2. Tahap Spesifikasi (18 – 21 tahun)
Pada tahap ini individu mulai menjajaki tingkat pendidikan dan pengalaman yang
dibutuhkan untuk dapat mencapai pilihan karir yang diinginkannya. Pada tahap
inilah seseorang dapat dikatakan produktif.
3. Tahap Implementasi (22 – 25 tahun)
Pada tahap ini individu mulai mencoba-coba merasakan ’bekerja’ dalam arti
yang sesungguhnya berdasarkan pilihan karirnya.
4. Tahap Stabilisasi (26 – 35 tahun)
Pada tahap ini individu berada jenjang dimana pekerjaan merupakan bagian dari
kehidupan yang berjalan dengan menyenangkan.
5. Tahap Konsolidasi (36 – 40 tahun)
Pada tahap ini Individu dapat dikatakan mulai melakukan rangkaian kompromi
dalam pekerjaan yang dilakukannya, seperti berkompromi dengan promosi
jabatan, kenaikan gaji yang minim, dan para pekerja baru yang berusia lebih
muda dengan pendidikan yang lebih tinggi.
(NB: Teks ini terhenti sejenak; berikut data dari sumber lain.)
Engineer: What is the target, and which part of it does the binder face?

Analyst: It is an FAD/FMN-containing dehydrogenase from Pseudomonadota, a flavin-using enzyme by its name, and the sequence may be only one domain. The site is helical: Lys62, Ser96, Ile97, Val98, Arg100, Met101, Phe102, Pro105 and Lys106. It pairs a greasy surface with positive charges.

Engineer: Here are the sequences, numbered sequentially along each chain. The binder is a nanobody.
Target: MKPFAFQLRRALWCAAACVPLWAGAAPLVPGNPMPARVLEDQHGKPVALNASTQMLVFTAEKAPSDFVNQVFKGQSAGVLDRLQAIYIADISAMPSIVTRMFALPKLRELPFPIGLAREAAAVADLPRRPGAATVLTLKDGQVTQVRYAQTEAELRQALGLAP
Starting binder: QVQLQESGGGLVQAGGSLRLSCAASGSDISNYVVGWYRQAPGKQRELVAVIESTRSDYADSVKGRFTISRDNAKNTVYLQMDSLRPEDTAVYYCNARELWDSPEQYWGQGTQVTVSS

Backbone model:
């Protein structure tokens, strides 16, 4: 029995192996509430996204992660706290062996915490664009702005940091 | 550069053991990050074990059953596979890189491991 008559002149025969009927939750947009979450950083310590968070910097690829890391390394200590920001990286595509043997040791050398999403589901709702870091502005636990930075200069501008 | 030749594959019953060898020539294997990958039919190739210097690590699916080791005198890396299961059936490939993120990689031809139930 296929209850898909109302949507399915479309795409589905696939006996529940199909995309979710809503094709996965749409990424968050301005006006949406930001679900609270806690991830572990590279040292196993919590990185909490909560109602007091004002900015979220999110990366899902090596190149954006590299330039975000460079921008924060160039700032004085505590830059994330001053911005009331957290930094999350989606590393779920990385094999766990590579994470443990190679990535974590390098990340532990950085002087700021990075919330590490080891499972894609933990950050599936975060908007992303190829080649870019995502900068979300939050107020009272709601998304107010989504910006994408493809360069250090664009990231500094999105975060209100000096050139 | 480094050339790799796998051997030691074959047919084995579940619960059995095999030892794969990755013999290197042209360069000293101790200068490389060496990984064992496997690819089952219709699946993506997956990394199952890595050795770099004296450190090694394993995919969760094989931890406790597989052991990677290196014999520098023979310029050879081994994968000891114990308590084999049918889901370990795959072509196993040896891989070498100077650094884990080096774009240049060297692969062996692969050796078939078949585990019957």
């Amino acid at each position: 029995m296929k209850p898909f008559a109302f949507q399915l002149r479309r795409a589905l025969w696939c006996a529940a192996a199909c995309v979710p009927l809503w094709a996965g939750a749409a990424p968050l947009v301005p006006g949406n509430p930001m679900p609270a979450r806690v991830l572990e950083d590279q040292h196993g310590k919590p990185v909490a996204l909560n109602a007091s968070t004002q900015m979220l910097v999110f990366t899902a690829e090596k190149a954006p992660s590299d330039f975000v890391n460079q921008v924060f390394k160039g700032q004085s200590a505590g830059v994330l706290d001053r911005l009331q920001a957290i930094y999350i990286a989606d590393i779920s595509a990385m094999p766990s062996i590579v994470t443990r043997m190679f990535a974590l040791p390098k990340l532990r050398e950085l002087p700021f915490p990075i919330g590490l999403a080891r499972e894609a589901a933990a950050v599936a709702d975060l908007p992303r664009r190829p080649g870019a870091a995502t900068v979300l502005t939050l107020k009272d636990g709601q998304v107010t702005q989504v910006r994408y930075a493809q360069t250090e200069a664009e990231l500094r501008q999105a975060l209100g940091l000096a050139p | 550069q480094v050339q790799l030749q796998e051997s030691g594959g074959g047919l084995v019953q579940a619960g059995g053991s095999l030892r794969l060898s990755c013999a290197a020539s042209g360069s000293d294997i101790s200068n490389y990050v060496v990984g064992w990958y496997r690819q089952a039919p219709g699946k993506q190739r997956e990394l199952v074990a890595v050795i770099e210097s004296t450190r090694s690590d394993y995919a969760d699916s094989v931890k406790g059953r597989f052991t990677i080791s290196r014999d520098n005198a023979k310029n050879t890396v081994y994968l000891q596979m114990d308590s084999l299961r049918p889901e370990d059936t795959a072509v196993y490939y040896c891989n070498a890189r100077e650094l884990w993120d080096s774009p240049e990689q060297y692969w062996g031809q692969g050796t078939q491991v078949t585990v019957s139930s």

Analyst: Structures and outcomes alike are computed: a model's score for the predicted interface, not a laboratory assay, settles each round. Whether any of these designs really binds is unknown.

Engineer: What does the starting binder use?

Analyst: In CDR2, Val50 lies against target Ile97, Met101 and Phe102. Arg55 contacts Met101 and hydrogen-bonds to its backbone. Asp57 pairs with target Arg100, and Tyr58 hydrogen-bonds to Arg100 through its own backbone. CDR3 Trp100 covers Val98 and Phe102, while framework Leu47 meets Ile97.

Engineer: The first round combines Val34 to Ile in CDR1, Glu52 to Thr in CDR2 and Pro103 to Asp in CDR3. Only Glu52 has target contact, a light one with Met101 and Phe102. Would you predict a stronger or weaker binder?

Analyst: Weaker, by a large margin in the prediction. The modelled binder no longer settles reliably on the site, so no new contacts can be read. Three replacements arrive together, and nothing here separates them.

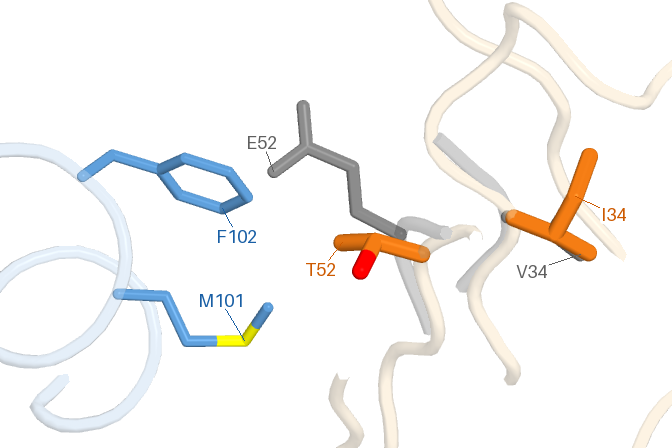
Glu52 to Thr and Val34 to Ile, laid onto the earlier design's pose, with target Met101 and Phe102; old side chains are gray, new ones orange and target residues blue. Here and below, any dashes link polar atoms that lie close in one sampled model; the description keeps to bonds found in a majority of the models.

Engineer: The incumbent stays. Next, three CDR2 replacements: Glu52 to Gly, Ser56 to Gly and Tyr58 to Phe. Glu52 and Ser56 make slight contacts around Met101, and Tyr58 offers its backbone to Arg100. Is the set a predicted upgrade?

6. Tahap Persiapan Menuju Pensiun (55 tahun)
Pada tahap ini, individu tidak lagi dapat dikatakan sebagai seseorang yang
produktif dalam arti yang sesungguhnya, karena ia cenderung lebih terfokus
pada masa pensiun yang akan dihadapi dari pada pekerjaan yang sedang
dilakukannya.
2.6
Kerangka Berpikir
Dewasa muda
Karir/Bekerja
Doesn’t
have
romantic
partner (lajang) / ≠ menikah
Psychological
Well-being
Loneliness
Gambar 2.1 Kerangka berpikir
Dewasa muda adalah usia dimana individu akan mengalami berbagai
episode kehidupan seperti jatuh cinta, menyelesaikan pendidikan, memulai karir,
menikah dan membentuk keluarga. Menurut Erikson (dalam Papalia, Olds, &
Feldman, 2004), tugas utama dalam tahap perkembangan dewasa muda adalah
menyelesaikan krisis intimacy vs isolation. Intimacy dapat dicapai dengan menjalin
hubungan interpersonal yang intim dan membuat komitmen dengan orang lain. Jika
hal ini tidak terpenuhi maka seseorang akan rentan mengalami loneliness. Tetapi
meniti karir menjadi hal yang utama bagi laki-laki maupun perempuan di era modern
ini, dimana mereka lebih leluasa menyalurkan kemampuannya untuk meniti karir.
Seseorang yang memiliki karir yang bagus akan memiliki psychological well-being
yang baik. Berdasarkan fenomena dewasa muda lajang dan berkarir maka peneliti
berasumsi terdapat keterkaitan antara loneliness dengan psychological well-being.